I was awakened at an ungodly hour known only to surfer dudes, who were using my temporary residence as a car-park and changing room. After a stretch and a stroll of the beach, I was picked up by the Yoshimotos and their two toddlers, again reminded of the wisdom of always flicking the peace sign at kids in cars. This was the second or third time they had persuaded their parents to stop dangerously, and even reverse into oncoming traffic, to pick me up. They deposited me happily at Udo Jingu, one of the most famous shrines on Kyushu.
A little touristy, yet nonetheless beautiful, Udo Shrine lies in a cave overlooking the rocky Miyazaki coastline. There are nipple-shapes everywhere, a kind of theme for the shrine, including the shape of the small clay rocks which visitors pay 100 yen for the privilege of trying to throw, wrong-handed, into an indentation in the back of a turtle-shaped rock. Being neither religious nor superstitious, I was naturally squealing with delight when my second nipple landed in the shallow pool on the turtle's back, and this may have led to my next stroke of luck - being picked up by the Abes (Ma, Pa and Granny) - as I was in the process of writing my sign.
This Oita family, all the way down from the northeastern are of Kunisaki, was on its way home from a Golden Week holiday to the South, and adopted me for the afternoon. We saw the sights of the coast together, from the Easter Island Moai giant head statues (a strange site bordering on the pointless) to the Cactus Garden (closed for good, much to the Abes' disappointment) and all the way to Aoshima, the tiny island which lies just off the coast of Miyazaki City. This tourist trap is nonetheless well worth a visit, covered in rare trees, a sweet sea-side shrine (which reminded me in some ways of my hometown, Southend-on-Sea, with its promenade gift stalls), and most important of all for my challenge purposes, home to the start of the 'Oni no Sentaukiwa' the 'Ogre's Washboard.' This 8km stretch of intriguingly formed rocks has evolved over tens of thousands of years into a bizarre formation resembling an old style washing board, and makes for some great photos.
Unfortunately, lonely without a partner, and with threats of rain to come, I decided to call an end to this year's adventure at Miyazaki, getting a train to Nobeoka to return to the civilization of public transport, apartments and showers. Feeling as if I'd earned every penny of the donation money so kindly given by my co-workers and friends, I once more pondered that age-old question: why take trains and buses, when there's hitching to be done?
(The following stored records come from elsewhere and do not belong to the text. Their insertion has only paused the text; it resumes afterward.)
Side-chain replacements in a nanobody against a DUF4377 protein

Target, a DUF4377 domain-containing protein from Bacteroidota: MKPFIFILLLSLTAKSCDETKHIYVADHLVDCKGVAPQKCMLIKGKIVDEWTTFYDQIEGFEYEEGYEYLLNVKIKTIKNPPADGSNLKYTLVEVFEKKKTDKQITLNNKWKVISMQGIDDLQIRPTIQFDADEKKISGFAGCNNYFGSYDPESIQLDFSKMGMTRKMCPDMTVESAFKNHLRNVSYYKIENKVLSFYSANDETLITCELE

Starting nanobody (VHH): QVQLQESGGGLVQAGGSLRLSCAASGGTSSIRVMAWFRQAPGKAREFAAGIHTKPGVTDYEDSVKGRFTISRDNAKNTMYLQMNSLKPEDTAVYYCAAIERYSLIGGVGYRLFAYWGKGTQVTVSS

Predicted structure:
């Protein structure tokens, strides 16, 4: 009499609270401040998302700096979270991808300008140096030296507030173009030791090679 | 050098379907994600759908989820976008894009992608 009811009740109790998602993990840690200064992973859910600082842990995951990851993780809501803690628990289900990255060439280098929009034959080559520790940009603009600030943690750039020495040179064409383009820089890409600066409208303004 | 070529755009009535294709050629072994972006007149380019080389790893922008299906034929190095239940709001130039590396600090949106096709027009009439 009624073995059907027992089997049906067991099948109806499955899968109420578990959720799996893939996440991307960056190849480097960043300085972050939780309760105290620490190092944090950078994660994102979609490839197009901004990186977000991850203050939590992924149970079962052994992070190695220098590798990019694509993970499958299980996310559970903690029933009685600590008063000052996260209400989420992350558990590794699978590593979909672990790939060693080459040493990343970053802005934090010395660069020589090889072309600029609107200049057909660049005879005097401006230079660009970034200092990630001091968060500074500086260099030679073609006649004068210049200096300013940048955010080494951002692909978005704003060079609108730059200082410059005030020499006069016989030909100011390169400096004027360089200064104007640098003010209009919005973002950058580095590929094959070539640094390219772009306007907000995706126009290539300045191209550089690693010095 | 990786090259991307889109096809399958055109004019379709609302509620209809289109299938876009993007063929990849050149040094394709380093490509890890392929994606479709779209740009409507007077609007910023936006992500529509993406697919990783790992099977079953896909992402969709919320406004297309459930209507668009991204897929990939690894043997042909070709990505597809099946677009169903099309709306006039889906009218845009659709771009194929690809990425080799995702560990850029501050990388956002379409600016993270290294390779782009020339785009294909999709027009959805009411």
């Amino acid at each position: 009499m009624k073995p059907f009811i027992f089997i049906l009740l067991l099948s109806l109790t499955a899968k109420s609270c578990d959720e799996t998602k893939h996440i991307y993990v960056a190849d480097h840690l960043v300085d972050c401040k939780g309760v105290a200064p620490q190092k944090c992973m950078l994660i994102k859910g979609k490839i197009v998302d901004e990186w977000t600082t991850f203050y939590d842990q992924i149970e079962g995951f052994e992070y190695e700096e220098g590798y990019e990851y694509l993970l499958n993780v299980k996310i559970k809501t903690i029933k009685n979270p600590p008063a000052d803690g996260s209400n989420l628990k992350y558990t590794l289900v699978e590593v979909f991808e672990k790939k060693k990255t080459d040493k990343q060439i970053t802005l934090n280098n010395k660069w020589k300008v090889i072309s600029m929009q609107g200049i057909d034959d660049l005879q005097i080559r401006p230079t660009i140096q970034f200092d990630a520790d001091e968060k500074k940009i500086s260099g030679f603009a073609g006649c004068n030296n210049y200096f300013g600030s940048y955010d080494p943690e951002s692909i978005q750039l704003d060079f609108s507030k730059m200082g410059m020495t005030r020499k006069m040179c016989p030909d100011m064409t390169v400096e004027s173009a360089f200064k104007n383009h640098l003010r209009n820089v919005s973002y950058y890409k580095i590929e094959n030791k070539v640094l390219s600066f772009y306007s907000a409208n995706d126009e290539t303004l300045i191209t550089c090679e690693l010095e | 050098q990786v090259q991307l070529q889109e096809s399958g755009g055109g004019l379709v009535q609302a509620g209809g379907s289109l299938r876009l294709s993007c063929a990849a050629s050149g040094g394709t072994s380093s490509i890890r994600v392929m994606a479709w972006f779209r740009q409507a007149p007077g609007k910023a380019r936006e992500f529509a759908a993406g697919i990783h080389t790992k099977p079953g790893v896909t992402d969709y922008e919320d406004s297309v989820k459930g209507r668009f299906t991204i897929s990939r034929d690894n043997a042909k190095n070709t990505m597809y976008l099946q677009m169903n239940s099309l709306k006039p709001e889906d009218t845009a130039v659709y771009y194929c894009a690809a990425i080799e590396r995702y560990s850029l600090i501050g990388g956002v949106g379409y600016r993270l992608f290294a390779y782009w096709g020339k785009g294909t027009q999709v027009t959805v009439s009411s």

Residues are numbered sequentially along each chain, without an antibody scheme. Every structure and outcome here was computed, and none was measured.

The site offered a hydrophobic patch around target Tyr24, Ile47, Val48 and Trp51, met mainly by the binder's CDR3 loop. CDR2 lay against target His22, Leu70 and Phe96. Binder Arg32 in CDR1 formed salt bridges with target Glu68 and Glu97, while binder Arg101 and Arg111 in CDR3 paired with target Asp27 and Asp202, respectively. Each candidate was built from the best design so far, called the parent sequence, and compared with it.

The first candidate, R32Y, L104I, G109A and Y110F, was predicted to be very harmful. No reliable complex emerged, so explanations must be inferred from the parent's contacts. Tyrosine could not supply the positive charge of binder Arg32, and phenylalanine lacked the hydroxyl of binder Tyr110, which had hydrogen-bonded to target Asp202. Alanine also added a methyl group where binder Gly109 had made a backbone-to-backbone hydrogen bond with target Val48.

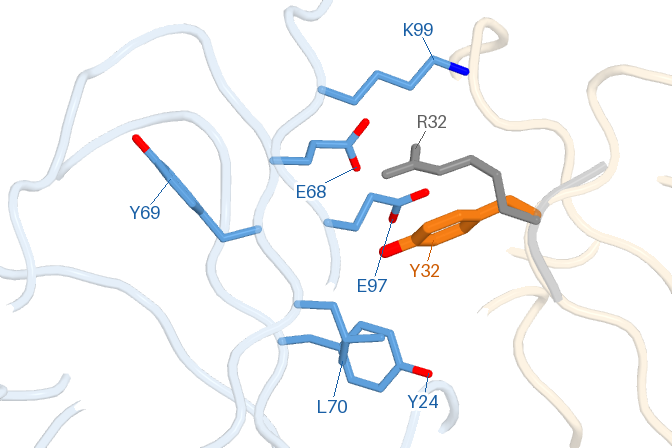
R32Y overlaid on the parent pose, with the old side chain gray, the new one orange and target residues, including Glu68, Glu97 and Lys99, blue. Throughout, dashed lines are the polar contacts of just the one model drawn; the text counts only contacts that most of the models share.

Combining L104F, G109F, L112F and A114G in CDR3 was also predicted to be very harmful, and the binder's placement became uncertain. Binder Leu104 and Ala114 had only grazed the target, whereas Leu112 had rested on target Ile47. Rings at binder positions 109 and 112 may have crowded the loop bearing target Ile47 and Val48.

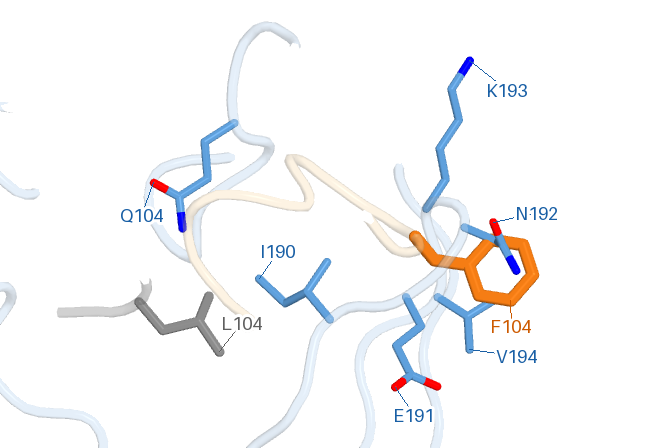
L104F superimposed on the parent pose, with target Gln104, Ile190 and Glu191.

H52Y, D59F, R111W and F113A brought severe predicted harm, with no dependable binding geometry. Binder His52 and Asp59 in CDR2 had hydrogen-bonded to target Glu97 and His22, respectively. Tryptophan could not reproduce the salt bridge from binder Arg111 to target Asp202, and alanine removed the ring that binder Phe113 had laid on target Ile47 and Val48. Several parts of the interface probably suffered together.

With Oita waiting up the road, and my sense of adventure not quite satiated, I set off for one last hitch, back to reality...
Number of cars ridden: 25
Most common car company: Nissan
Average waiting time: 9.5 minutes
Doron, Martin and 28 others were hitch-hiking to raise money for the Oita AJET Charity Fund, whose goal is to raise 1,200,000yen in order to build a school in Vietnam.